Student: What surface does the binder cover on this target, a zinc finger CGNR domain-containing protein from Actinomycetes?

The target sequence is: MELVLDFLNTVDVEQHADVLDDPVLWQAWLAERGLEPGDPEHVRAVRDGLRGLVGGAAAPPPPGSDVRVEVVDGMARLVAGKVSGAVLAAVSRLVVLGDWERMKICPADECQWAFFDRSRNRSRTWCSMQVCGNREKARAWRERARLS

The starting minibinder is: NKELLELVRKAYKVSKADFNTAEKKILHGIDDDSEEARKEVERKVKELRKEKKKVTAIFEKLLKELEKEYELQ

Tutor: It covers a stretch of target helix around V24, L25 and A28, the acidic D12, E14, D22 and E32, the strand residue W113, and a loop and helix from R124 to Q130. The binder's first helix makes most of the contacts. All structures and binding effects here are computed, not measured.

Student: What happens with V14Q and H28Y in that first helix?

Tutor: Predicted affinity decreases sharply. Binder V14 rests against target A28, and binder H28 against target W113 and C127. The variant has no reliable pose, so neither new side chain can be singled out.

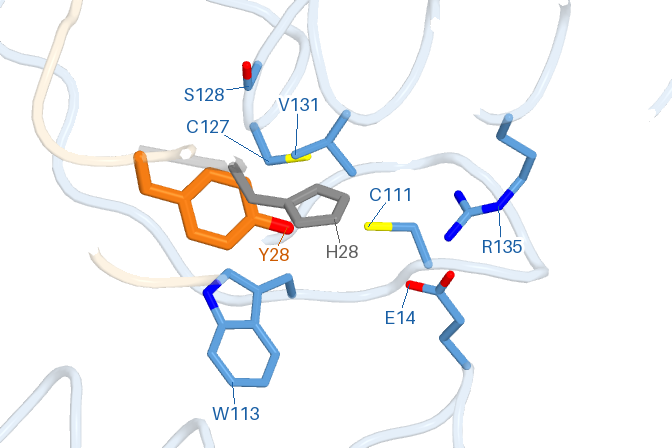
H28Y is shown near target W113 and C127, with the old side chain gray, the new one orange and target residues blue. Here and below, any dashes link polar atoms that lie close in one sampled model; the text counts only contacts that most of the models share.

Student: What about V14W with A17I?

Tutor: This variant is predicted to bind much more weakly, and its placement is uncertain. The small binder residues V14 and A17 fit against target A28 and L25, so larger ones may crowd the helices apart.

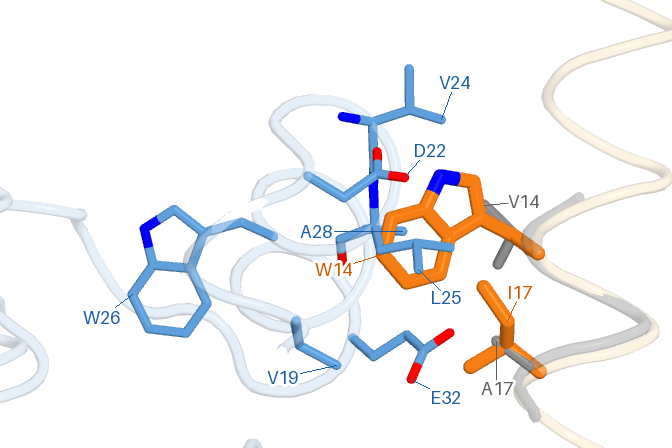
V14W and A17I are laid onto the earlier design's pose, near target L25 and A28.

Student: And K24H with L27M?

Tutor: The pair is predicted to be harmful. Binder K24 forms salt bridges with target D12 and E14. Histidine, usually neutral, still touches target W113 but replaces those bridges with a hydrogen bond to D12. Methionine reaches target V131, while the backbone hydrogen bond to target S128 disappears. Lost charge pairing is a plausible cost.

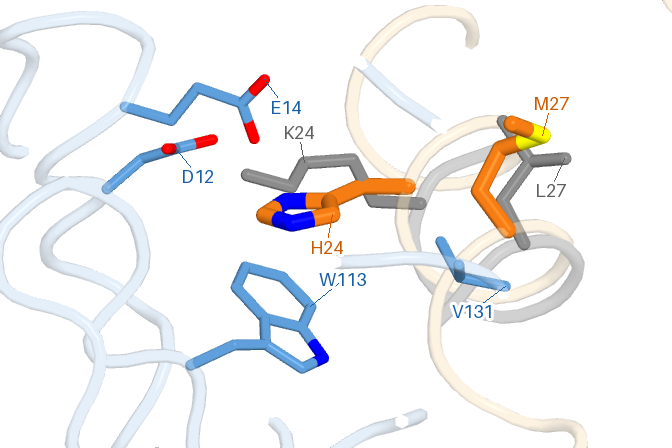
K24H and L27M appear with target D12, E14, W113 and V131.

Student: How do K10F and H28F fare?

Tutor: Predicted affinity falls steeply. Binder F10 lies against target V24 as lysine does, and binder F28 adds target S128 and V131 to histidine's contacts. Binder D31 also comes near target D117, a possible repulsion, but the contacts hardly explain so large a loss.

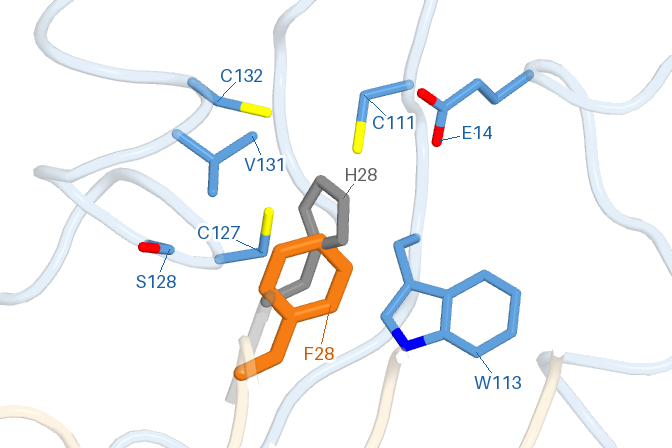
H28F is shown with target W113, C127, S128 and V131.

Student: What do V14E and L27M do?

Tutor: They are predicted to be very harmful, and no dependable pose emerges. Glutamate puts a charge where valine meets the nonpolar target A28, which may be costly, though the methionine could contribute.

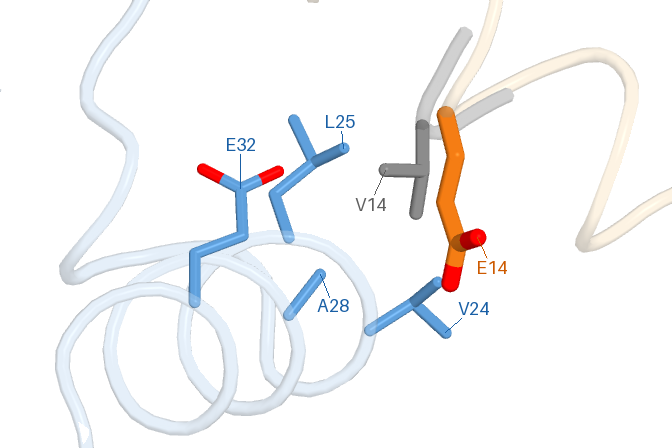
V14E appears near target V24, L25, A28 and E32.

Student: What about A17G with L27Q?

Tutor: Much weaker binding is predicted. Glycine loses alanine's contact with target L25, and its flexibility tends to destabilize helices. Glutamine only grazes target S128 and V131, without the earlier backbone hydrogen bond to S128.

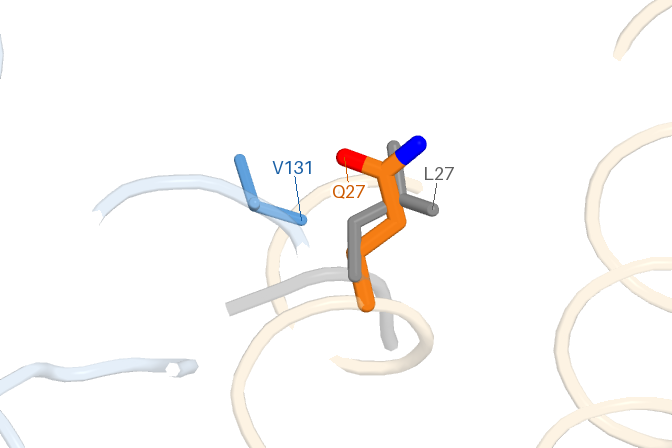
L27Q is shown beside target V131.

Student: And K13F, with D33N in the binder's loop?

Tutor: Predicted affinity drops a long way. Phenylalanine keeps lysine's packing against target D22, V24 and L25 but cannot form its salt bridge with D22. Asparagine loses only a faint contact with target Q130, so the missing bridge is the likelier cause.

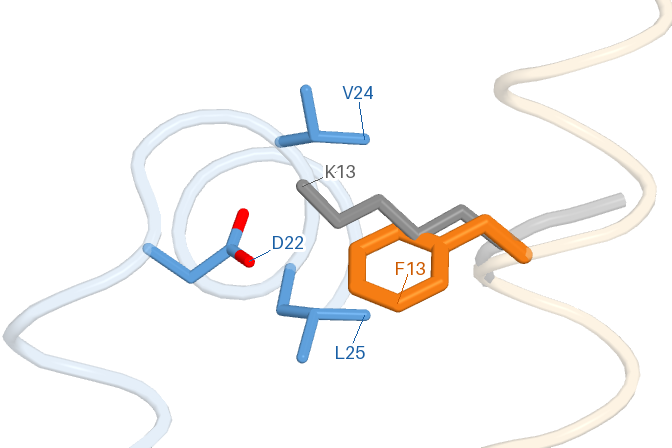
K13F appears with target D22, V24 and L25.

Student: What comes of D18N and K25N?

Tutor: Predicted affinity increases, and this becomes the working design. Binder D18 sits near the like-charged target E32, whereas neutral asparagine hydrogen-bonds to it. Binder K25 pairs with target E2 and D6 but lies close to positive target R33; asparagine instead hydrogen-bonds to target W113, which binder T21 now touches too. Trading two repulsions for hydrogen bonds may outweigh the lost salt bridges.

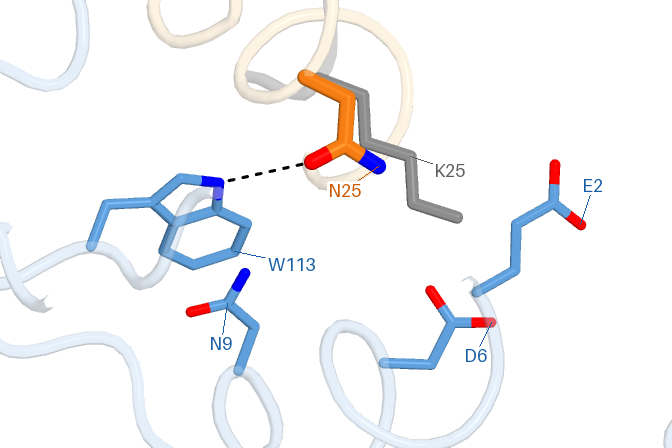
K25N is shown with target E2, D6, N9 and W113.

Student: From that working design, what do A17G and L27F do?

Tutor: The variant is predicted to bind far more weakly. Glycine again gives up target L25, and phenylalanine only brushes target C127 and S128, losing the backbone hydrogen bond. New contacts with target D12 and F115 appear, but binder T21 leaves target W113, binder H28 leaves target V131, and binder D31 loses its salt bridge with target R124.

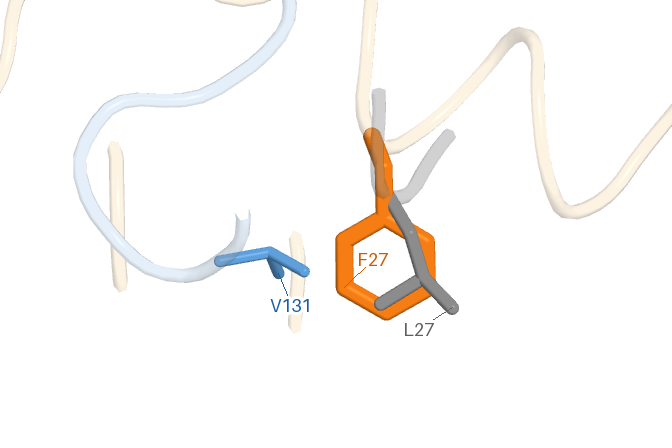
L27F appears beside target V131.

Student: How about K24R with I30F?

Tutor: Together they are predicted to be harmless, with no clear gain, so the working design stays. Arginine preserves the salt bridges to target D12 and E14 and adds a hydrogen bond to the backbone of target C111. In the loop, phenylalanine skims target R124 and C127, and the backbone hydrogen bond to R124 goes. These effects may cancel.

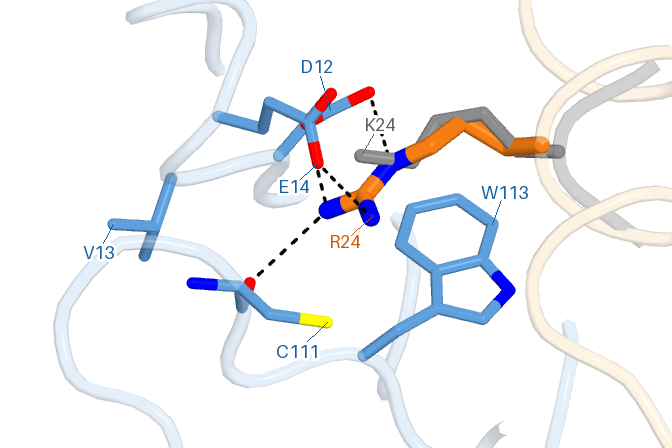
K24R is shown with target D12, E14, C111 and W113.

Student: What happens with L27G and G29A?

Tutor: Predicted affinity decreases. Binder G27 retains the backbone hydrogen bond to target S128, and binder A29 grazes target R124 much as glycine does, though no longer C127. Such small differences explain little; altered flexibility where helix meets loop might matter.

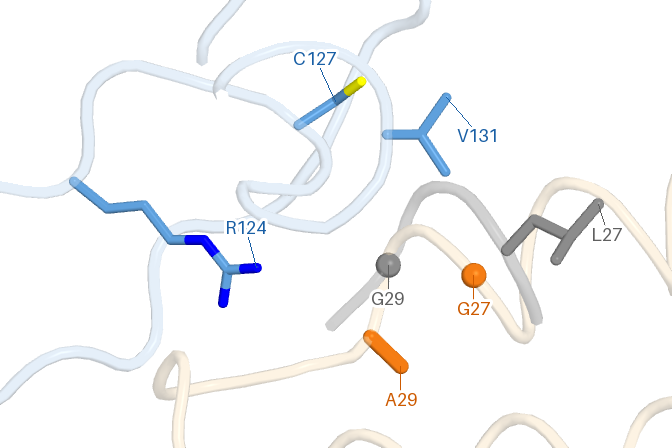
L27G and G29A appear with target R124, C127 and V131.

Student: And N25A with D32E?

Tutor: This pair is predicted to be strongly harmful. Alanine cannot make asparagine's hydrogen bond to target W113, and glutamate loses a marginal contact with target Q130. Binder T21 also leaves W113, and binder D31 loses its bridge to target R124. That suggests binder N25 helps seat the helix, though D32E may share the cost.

____

**EXERCISE DETAILS**
Your reply must contain each entry exactly as written and no pictures.

**WORKED SOLUTION**
Student: What surface does the binder cover on this target, a zinc finger CGNR domain-containing protein from Actinomycetes?

The target sequence is: MELVLDFLNTVDVEQHADVLDDPVLWQAWLAERGLEPGDPEHVRAVRDGLRGLVGGAAAPPPPGSDVRVEVVDGMARLVAGKVSGAVLAAVSRLVVLGDWERMKICPADECQWAFFDRSRNRSRTWCSMQVCGNREKARAWRERARLS

The starting minibinder is: NKELLELVRKAYKVSKADFNTAEKKILHGIDDDSEEARKEVERKVKELRKEKKKVTAIFEKLLKELEKEYELQ

Tutor: It covers a stretch of target helix around V24, L25 and A28, the acidic D12, E14, D22 and E32, the strand residue W113, and a loop and helix from R124 to Q130. The binder's first helix makes most of the contacts. All structures and binding effects here are computed, not measured.

Student: What happens with V14Q and H28Y in that first helix?

Tutor: Predicted affinity decreases sharply. Binder V14 rests against target A28, and binder H28 against target W113 and C127. The variant has no reliable pose, so neither new side chain can be singled out.

H28Y is shown near target W113 and C127, with the old side chain gray, the new one orange and target residues blue. Here and below, any dashes link polar atoms that lie close in one sampled model; the text counts only contacts that most of the models share.

Student: What about V14W with A17I?

Tutor: This variant is predicted to bind much more weakly, and its placement is uncertain. The small binder residues V14 and A17 fit against target A28 and L25, so larger ones may crowd the helices apart.

V14W and A17I are laid onto the earlier design's pose, near target L25 and A28.

Student: And K24H with L27M?

Tutor: The pair is predicted to be harmful. Binder K24 forms salt bridges with target D12 and E14. Histidine, usually neutral, still touches target W113 but replaces those bridges with a hydrogen bond to D12. Methionine reaches target V131, while the backbone hydrogen bond to target S128 disappears. Lost charge pairing is a plausible cost.

K24H and L27M appear with target D12, E14, W113 and V131.

Student: How do K10F and H28F fare?

Tutor: Predicted affinity falls steeply. Binder F10 lies against target V24 as lysine does, and binder F28 adds target S128 and V131 to histidine's contacts. Binder D31 also comes near target D117, a possible repulsion, but the contacts hardly explain so large a loss.

H28F is shown with target W113, C127, S128 and V131.

Student: What do V14E and L27M do?

Tutor: They are predicted to be very harmful, and no dependable pose emerges. Glutamate puts a charge where valine meets the nonpolar target A28, which may be costly, though the methionine could contribute.

V14E appears near target V24, L25, A28 and E32.

Student: What about A17G with L27Q?

Tutor: Much weaker binding is predicted. Glycine loses alanine's contact with target L25, and its flexibility tends to destabilize helices. Glutamine only grazes target S128 and V131, without the earlier backbone hydrogen bond to S128.

L27Q is shown beside target V131.

Student: And K13F, with D33N in the binder's loop?

Tutor: Predicted affinity drops a long way. Phenylalanine keeps lysine's packing against target D22, V24 and L25 but cannot form its salt bridge with D22. Asparagine loses only a faint contact with target Q130, so the missing bridge is the likelier cause.

K13F appears with target D22, V24 and L25.

Student: What comes of D18N and K25N?

Tutor: Predicted affinity increases, and this becomes the working design. Binder D18 sits near the like-charged target E32, whereas neutral asparagine hydrogen-bonds to it. Binder K25 pairs with target E2 and D6 but lies close to positive target R33; asparagine instead hydrogen-bonds to target W113, which binder T21 now touches too. Trading two repulsions for hydrogen bonds may outweigh the lost salt bridges.

K25N is shown with target E2, D6, N9 and W113.

Student: From that working design, what do A17G and L27F do?

Tutor: The variant is predicted to bind far more weakly. Glycine again gives up target L25, and phenylalanine only brushes target C127 and S128, losing the backbone hydrogen bond. New contacts with target D12 and F115 appear, but binder T21 leaves target W113, binder H28 leaves target V131, and binder D31 loses its salt bridge with target R124.

L27F appears beside target V131.

Student: How about K24R with I30F?

Tutor: Together they are predicted to be harmless, with no clear gain, so the working design stays. Arginine preserves the salt bridges to target D12 and E14 and adds a hydrogen bond to the backbone of target C111. In the loop, phenylalanine skims target R124 and C127, and the backbone hydrogen bond to R124 goes. These effects may cancel.

K24R is shown with target D12, E14, C111 and W113.

Student: What happens with L27G and G29A?

Tutor: Predicted affinity decreases. Binder G27 retains the backbone hydrogen bond to target S128, and binder A29 grazes target R124 much as glycine does, though no longer C127. Such small differences explain little; altered flexibility where helix meets loop might matter.

L27G and G29A appear with target R124, C127 and V131.

Student: And N25A with D32E?

Tutor: This pair is predicted to be strongly harmful. Alanine cannot make asparagine's hydrogen bond to target W113, and glutamate loses a marginal contact with target Q130. Binder T21 also leaves W113, and binder D31 loses its bridge to target R124. That suggests binder N25 helps seat the helix, though D32E may share the cost.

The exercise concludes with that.